:: STORED DATA ::

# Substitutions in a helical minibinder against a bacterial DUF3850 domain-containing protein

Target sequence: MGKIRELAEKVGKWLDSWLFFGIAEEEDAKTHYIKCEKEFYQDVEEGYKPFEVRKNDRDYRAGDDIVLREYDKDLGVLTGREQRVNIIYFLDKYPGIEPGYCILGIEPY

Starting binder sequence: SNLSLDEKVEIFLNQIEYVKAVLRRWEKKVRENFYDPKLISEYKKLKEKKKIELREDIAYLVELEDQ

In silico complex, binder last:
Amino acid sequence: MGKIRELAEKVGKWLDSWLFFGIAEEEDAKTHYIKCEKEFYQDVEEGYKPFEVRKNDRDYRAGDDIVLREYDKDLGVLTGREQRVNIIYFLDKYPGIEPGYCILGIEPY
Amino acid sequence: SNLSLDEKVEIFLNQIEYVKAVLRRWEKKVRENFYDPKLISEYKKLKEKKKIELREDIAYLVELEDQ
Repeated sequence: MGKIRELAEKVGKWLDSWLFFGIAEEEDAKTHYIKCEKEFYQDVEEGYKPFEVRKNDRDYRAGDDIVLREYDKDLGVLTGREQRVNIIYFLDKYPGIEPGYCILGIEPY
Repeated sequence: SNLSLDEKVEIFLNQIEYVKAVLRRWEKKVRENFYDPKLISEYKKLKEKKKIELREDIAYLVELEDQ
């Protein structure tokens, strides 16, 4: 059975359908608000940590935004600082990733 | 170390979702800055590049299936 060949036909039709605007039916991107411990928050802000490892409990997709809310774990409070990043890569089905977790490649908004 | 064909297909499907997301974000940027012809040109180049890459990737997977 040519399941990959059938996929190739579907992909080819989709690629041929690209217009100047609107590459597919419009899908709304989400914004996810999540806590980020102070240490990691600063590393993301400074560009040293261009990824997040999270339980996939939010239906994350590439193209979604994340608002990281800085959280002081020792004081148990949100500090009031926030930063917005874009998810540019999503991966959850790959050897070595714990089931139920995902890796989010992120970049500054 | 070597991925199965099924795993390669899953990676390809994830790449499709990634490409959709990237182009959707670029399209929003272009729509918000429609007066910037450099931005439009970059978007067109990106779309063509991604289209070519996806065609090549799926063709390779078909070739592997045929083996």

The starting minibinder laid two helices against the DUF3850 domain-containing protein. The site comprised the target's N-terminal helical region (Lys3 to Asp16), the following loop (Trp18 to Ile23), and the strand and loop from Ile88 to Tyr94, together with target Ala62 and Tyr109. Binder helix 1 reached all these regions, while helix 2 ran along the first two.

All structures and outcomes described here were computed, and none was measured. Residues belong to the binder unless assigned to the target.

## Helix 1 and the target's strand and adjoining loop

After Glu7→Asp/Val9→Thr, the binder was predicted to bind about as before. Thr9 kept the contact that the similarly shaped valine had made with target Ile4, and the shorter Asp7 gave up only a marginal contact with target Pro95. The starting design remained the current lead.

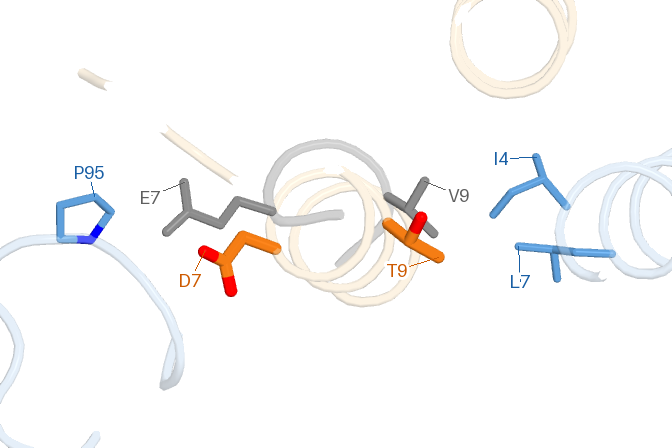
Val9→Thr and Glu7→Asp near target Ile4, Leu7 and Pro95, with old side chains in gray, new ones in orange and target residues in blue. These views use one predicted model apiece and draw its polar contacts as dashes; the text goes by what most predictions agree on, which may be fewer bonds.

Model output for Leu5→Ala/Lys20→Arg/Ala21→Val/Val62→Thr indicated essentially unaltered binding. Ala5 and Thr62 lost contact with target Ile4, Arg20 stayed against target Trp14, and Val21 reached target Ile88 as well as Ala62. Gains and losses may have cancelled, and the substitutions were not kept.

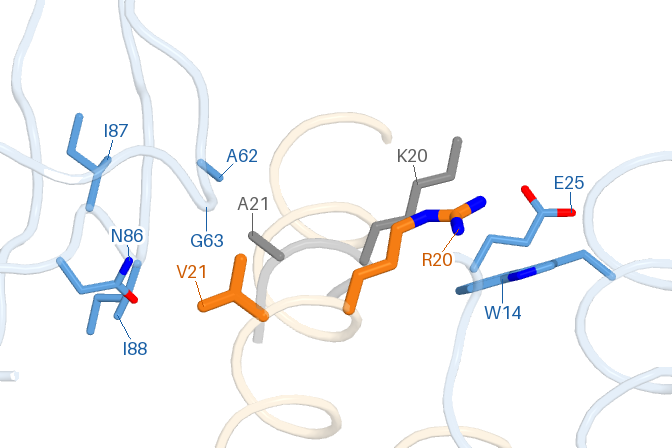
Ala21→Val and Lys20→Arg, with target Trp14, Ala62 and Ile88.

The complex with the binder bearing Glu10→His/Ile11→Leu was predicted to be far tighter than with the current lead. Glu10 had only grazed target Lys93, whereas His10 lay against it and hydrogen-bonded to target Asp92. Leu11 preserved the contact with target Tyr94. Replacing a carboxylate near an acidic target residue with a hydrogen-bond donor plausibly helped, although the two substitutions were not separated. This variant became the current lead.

:::

WHAT IS EXPECTED:
Reproduce the entries above exactly. Do not include the images.

RESULT OF THIS EXERCISE:
# Substitutions in a helical minibinder against a bacterial DUF3850 domain-containing protein

Target sequence: MGKIRELAEKVGKWLDSWLFFGIAEEEDAKTHYIKCEKEFYQDVEEGYKPFEVRKNDRDYRAGDDIVLREYDKDLGVLTGREQRVNIIYFLDKYPGIEPGYCILGIEPY

Starting binder sequence: SNLSLDEKVEIFLNQIEYVKAVLRRWEKKVRENFYDPKLISEYKKLKEKKKIELREDIAYLVELEDQ

In silico complex, binder last:
Amino acid sequence: MGKIRELAEKVGKWLDSWLFFGIAEEEDAKTHYIKCEKEFYQDVEEGYKPFEVRKNDRDYRAGDDIVLREYDKDLGVLTGREQRVNIIYFLDKYPGIEPGYCILGIEPY
Amino acid sequence: SNLSLDEKVEIFLNQIEYVKAVLRRWEKKVRENFYDPKLISEYKKLKEKKKIELREDIAYLVELEDQ
Repeated sequence: MGKIRELAEKVGKWLDSWLFFGIAEEEDAKTHYIKCEKEFYQDVEEGYKPFEVRKNDRDYRAGDDIVLREYDKDLGVLTGREQRVNIIYFLDKYPGIEPGYCILGIEPY
Repeated sequence: SNLSLDEKVEIFLNQIEYVKAVLRRWEKKVRENFYDPKLISEYKKLKEKKKIELREDIAYLVELEDQ
């Protein structure tokens, strides 16, 4: 059975359908608000940590935004600082990733 | 170390979702800055590049299936 060949036909039709605007039916991107411990928050802000490892409990997709809310774990409070990043890569089905977790490649908004 | 064909297909499907997301974000940027012809040109180049890459990737997977 040519399941990959059938996929190739579907992909080819989709690629041929690209217009100047609107590459597919419009899908709304989400914004996810999540806590980020102070240490990691600063590393993301400074560009040293261009990824997040999270339980996939939010239906994350590439193209979604994340608002990281800085959280002081020792004081148990949100500090009031926030930063917005874009998810540019999503991966959850790959050897070595714990089931139920995902890796989010992120970049500054 | 070597991925199965099924795993390669899953990676390809994830790449499709990634490409959709990237182009959707670029399209929003272009729509918000429609007066910037450099931005439009970059978007067109990106779309063509991604289209070519996806065609090549799926063709390779078909070739592997045929083996």

The starting minibinder laid two helices against the DUF3850 domain-containing protein. The site comprised the target's N-terminal helical region (Lys3 to Asp16), the following loop (Trp18 to Ile23), and the strand and loop from Ile88 to Tyr94, together with target Ala62 and Tyr109. Binder helix 1 reached all these regions, while helix 2 ran along the first two.

All structures and outcomes described here were computed, and none was measured. Residues belong to the binder unless assigned to the target.

## Helix 1 and the target's strand and adjoining loop

After Glu7→Asp/Val9→Thr, the binder was predicted to bind about as before. Thr9 kept the contact that the similarly shaped valine had made with target Ile4, and the shorter Asp7 gave up only a marginal contact with target Pro95. The starting design remained the current lead.

Val9→Thr and Glu7→Asp near target Ile4, Leu7 and Pro95, with old side chains in gray, new ones in orange and target residues in blue. These views use one predicted model apiece and draw its polar contacts as dashes; the text goes by what most predictions agree on, which may be fewer bonds.

Model output for Leu5→Ala/Lys20→Arg/Ala21→Val/Val62→Thr indicated essentially unaltered binding. Ala5 and Thr62 lost contact with target Ile4, Arg20 stayed against target Trp14, and Val21 reached target Ile88 as well as Ala62. Gains and losses may have cancelled, and the substitutions were not kept.

Ala21→Val and Lys20→Arg, with target Trp14, Ala62 and Ile88.

The complex with the binder bearing Glu10→His/Ile11→Leu was predicted to be far tighter than with the current lead. Glu10 had only grazed target Lys93, whereas His10 lay against it and hydrogen-bonded to target Asp92. Leu11 preserved the contact with target Tyr94. Replacing a carboxylate near an acidic target residue with a hydrogen-bond donor plausibly helped, although the two substitutions were not separated. This variant became the current lead.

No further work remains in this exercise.